Les cris de lumière se font partout entendre. Là voilà, divine étoile d’or qui rend l’âme
dans un tableau noir sur fond vide. Les avant-gardes et leur fuite en avant toujours plus
rapide ont fini par accoucher d’un temps de vie toujours plus bref, tellement bref qu’il a
perdu toute existence – n’évoquons même pas l’aura, chère à Walter Benjamin.
L’oeuvre d’art participe de la moralisation de l’argent, de sa désincarnation. Le milliardaire,
qui ne peut tout de même pas montrer sa piscine de billets – ni son phallus –, la morale le
lui interdit encore, expose son pouvoir de dépenser, la seule définition valable du pouvoir,
par l’achat, bénéfique pour son image, d’objets qu’il a décidé de considérer comme des
oeuvres d’art. Dans ce gigantesque blanchiment d’argent – au « propre » comme au figuré
–, dans cette nasse à engouffrer du fric, le porc-bourgeois actionne la machine à moraliser
du billet. Cette moralisation a fini par lui donner le rôle le plus important.

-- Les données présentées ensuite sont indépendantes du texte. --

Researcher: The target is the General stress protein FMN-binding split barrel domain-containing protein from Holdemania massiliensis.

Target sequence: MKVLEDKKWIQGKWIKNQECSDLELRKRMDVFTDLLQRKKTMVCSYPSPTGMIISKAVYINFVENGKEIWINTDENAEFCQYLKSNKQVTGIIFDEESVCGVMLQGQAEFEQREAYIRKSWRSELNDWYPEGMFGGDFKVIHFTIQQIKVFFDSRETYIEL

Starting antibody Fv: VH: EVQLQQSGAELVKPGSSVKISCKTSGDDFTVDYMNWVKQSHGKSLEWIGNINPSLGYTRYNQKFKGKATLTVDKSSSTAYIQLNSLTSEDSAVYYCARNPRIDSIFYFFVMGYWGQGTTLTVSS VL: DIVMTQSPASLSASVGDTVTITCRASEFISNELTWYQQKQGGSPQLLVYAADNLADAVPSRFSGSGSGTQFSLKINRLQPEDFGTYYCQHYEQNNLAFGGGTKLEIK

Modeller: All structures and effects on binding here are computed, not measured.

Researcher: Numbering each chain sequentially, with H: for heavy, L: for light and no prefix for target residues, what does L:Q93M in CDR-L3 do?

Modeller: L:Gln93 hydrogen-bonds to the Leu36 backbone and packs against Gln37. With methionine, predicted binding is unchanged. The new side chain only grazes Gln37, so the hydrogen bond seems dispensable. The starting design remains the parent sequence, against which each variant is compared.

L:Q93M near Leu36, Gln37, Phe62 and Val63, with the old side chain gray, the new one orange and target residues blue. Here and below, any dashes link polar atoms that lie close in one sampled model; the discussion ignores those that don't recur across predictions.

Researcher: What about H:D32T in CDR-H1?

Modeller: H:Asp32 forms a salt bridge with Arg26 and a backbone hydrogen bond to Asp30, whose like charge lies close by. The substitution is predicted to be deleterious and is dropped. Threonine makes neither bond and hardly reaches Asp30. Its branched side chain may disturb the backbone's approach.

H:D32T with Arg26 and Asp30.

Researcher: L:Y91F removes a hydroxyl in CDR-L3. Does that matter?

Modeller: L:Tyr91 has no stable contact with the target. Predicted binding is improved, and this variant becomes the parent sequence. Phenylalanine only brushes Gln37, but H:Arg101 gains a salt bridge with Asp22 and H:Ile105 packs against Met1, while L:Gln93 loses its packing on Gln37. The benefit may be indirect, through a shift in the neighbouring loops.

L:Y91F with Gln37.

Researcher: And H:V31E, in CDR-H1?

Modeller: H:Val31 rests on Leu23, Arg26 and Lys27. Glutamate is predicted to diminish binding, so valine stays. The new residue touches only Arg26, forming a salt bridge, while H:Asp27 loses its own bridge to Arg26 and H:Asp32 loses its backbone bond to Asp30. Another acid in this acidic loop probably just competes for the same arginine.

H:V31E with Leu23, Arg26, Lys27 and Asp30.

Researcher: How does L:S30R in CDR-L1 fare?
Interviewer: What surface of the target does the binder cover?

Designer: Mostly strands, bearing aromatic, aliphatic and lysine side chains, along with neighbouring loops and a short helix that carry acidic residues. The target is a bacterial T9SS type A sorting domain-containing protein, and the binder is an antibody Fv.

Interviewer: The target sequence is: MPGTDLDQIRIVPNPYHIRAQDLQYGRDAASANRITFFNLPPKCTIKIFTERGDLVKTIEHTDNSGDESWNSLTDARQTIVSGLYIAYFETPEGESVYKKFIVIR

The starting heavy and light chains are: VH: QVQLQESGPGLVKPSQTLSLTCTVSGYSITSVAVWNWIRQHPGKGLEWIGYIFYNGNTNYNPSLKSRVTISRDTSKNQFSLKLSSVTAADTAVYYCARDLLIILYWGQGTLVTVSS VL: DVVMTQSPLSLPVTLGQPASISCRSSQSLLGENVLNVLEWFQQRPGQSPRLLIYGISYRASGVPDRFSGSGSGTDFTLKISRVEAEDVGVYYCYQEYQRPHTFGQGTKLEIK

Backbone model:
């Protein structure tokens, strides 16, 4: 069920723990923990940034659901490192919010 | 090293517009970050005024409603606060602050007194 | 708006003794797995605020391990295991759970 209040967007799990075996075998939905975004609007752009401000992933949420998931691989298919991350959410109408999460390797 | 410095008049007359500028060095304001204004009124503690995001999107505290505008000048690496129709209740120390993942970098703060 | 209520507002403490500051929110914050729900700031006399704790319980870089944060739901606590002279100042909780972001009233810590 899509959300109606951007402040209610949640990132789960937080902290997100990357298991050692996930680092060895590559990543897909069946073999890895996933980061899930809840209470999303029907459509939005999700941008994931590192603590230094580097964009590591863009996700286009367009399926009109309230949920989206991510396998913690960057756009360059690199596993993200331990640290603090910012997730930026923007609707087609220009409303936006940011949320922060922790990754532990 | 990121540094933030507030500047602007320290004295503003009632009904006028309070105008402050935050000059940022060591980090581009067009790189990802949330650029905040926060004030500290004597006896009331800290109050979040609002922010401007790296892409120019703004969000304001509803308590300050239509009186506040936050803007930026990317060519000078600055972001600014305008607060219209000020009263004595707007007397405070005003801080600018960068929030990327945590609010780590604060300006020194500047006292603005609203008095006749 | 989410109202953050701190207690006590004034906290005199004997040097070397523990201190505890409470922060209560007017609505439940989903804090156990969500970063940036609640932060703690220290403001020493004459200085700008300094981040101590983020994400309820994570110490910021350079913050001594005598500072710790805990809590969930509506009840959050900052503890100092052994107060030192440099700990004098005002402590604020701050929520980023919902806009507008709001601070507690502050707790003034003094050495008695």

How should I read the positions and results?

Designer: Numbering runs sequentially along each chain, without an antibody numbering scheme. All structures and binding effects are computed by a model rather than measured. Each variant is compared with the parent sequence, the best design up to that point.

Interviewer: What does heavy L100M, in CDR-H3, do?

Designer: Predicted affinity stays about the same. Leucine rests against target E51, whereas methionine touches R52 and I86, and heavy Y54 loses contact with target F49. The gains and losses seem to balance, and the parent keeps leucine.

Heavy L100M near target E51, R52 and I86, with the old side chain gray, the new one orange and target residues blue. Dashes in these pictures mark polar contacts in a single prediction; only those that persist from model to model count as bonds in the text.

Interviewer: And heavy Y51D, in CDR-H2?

Le critique a dû rendre son éminent tablier, qu’il portait jusqu’à ce que le monde du « Mot
peint » (Tom Wolfe), époque où la critique faisait radicalement l’oeuvre, s’effondre devant
la technique qui a enfanté la spéculation. À chaque nouvelle édition de la FIAC, sous la
bénédiction de l’État qui défiscalise, le bourgeois fête sa réconciliation momentanée avec
la société. L’intouchable-désincarné, accompagné de lolita, trinque les yeux dans les yeux
avec ses conseillers en patrimoine, plus nombreux ici que les collectionneurs.
Dans ce scénario digne d’un mauvais film de porno-kitsch, et parmi les foires
périphériques, l’on trouve des témoignages poignants. Exemple d’un tableau : une langue
coupée, placée verticalement, piquée par un bâtonnet de glace. Comprendre : la mort du
goût, nous la tenons !
À l’ère de l’immédiat institutionnalisé, le blanc est partout, comme s’il tentait d’épurer le
dégueulis qui s’affiche sur les murs. La différence entre le minimum et le minimal ? Le
minimum c’est une bite, le minimal un godemichet (Ricciotti). Dorénavant, même le viol
des foules est minimal. Il s’effectue avec un plug anal, place Vendôme. Mais les foules ne
sentent plus rien, quand on les viole.